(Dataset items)
"""
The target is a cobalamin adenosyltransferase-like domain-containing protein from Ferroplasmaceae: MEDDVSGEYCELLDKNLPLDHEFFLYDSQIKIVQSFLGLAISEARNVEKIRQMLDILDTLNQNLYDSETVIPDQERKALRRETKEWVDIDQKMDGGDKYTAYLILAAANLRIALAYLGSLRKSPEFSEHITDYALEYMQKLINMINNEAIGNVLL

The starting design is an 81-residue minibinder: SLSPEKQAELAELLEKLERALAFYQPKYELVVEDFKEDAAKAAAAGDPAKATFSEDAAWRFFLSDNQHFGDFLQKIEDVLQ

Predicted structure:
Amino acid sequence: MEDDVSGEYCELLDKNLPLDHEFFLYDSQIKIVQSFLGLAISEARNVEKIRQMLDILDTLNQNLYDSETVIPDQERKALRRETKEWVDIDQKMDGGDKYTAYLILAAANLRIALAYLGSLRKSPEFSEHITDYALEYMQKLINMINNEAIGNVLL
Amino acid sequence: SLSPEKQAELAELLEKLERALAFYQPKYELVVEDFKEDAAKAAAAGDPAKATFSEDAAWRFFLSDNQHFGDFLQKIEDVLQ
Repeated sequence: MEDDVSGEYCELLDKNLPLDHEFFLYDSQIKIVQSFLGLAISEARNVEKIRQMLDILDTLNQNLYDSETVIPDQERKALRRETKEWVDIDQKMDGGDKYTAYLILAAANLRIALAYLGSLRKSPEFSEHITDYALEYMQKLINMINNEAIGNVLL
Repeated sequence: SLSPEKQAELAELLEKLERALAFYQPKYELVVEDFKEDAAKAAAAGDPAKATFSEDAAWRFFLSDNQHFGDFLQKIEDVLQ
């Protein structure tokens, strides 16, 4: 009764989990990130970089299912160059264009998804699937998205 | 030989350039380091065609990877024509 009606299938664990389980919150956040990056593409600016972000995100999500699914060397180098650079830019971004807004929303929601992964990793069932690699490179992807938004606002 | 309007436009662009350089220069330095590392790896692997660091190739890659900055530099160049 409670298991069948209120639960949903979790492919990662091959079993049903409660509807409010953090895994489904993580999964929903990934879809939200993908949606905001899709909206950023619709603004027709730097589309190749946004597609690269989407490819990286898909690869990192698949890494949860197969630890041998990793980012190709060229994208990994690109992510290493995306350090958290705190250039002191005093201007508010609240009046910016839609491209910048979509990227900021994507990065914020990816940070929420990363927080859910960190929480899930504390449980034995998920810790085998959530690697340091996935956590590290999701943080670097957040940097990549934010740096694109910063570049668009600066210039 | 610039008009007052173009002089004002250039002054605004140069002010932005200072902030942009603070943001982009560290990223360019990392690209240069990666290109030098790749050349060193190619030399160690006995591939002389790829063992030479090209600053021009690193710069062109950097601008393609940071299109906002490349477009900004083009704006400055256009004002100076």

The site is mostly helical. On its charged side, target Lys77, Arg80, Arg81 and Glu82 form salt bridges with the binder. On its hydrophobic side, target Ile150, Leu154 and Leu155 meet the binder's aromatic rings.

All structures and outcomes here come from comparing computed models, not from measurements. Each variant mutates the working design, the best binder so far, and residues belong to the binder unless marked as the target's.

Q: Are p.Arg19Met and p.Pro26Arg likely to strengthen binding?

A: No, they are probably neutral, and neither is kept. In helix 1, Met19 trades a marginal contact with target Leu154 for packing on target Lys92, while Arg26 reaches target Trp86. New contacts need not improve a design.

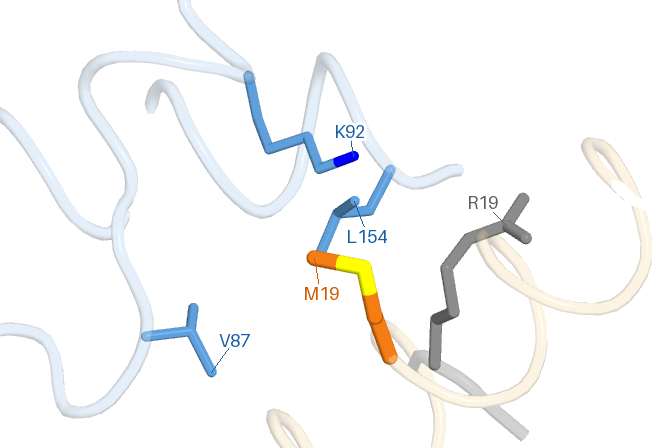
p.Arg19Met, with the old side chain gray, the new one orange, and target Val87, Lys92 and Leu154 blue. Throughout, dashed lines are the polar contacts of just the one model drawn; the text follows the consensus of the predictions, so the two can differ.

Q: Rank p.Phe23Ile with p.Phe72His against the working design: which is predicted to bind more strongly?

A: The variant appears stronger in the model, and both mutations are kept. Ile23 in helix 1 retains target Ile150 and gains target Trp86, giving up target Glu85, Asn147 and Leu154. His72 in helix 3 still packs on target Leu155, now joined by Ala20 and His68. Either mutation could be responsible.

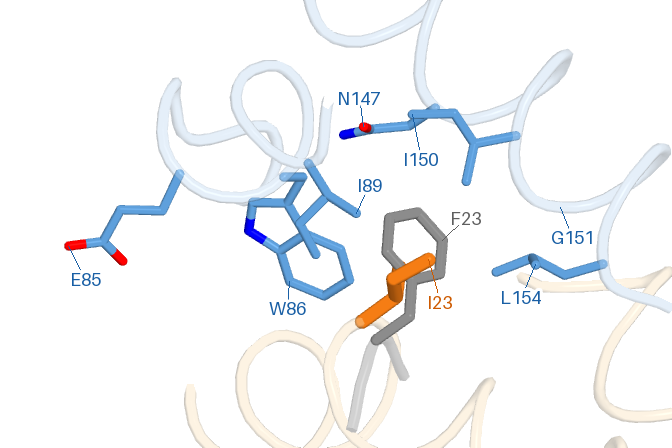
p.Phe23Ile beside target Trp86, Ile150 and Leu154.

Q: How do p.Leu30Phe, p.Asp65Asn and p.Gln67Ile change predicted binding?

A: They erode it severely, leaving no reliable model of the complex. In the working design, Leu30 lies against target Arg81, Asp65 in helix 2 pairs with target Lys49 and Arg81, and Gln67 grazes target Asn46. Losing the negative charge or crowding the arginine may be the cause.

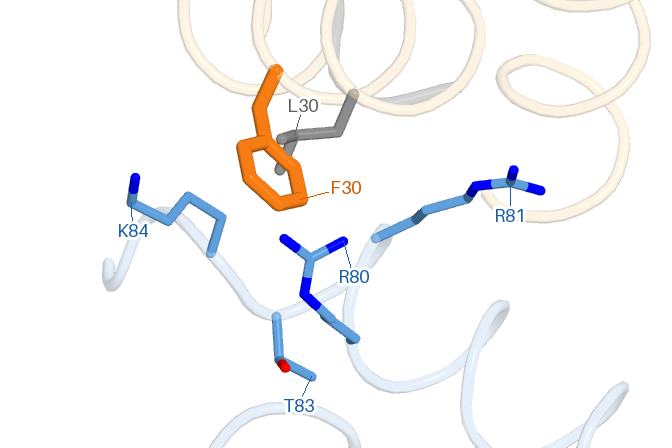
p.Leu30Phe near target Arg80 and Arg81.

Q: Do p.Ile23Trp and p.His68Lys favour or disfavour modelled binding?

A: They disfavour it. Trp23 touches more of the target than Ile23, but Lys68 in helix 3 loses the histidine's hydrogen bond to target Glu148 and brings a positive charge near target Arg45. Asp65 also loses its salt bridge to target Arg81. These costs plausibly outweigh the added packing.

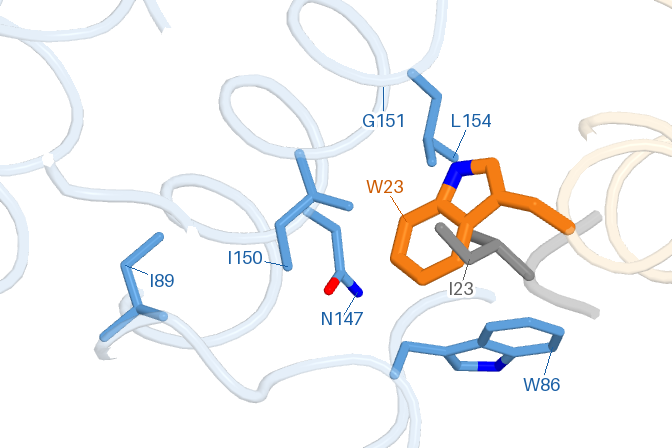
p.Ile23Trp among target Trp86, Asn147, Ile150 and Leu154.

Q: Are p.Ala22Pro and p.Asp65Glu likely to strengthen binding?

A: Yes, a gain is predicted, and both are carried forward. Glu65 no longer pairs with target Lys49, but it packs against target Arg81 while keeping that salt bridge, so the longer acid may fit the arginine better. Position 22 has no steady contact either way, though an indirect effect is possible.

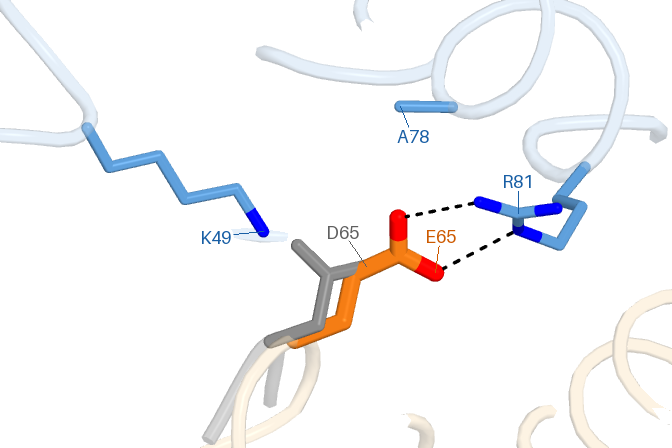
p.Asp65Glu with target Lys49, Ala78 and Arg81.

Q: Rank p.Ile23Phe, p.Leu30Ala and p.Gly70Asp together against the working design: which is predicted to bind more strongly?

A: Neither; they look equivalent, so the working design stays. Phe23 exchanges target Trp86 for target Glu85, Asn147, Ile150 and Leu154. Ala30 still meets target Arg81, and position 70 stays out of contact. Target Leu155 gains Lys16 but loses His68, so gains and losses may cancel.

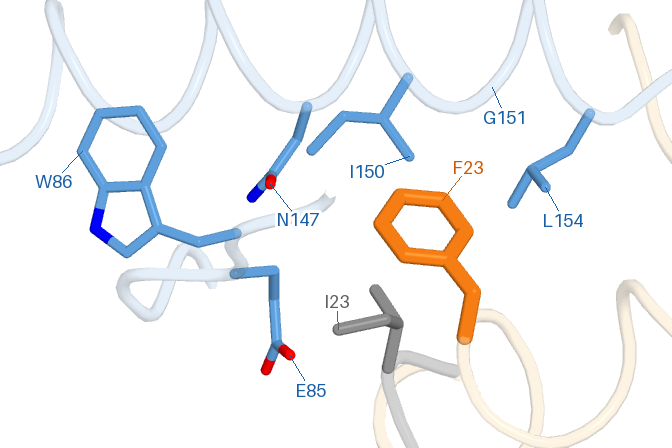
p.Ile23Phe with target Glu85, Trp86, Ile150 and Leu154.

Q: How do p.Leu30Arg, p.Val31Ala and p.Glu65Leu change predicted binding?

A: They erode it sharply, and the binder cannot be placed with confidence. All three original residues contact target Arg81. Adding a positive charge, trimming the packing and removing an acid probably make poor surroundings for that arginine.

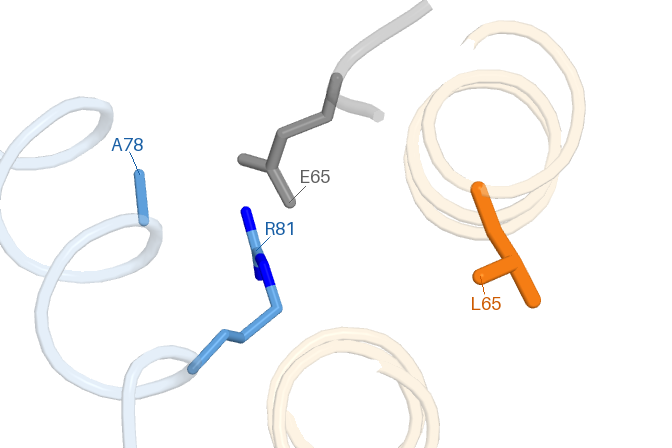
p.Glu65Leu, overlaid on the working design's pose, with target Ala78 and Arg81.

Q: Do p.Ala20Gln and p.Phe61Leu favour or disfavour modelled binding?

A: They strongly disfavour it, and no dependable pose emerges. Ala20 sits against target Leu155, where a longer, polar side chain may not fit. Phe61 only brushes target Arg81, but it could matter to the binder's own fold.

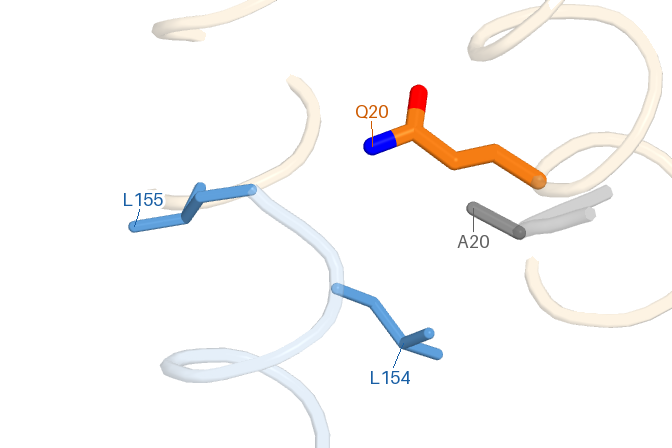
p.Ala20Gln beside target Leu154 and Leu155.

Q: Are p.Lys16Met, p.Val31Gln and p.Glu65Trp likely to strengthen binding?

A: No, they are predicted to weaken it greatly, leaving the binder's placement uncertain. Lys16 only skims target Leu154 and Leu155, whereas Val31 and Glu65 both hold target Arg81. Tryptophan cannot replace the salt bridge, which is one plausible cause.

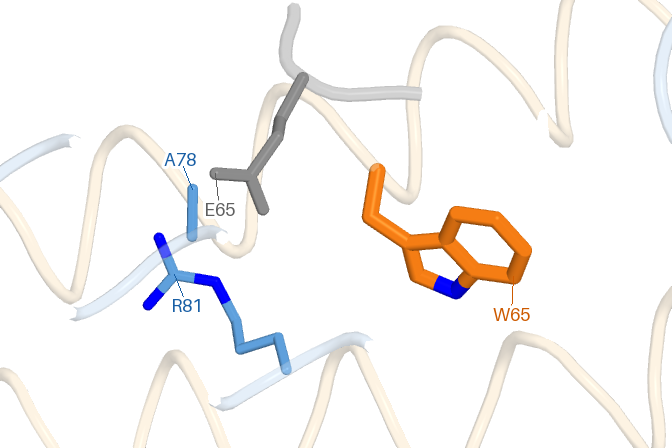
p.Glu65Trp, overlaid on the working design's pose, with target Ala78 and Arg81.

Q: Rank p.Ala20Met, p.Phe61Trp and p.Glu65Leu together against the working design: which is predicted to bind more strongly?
"""
PROBLEM TO SOLVE> Go through the entries above and copy out every line that includes the word "arginine".

ANSWER TO THE PROBLEM>
A: They erode it severely, leaving no reliable model of the complex. In the working design, Leu30 lies against target Arg81, Asp65 in helix 2 pairs with target Lys49 and Arg81, and Gln67 grazes target Asn46. Losing the negative charge or crowding the arginine may be the cause.
A: Yes, a gain is predicted, and both are carried forward. Glu65 no longer pairs with target Lys49, but it packs against target Arg81 while keeping that salt bridge, so the longer acid may fit the arginine better. Position 22 has no steady contact either way, though an indirect effect is possible.
A: They erode it sharply, and the binder cannot be placed with confidence. All three original residues contact target Arg81. Adding a positive charge, trimming the packing and removing an acid probably make poor surroundings for that arginine.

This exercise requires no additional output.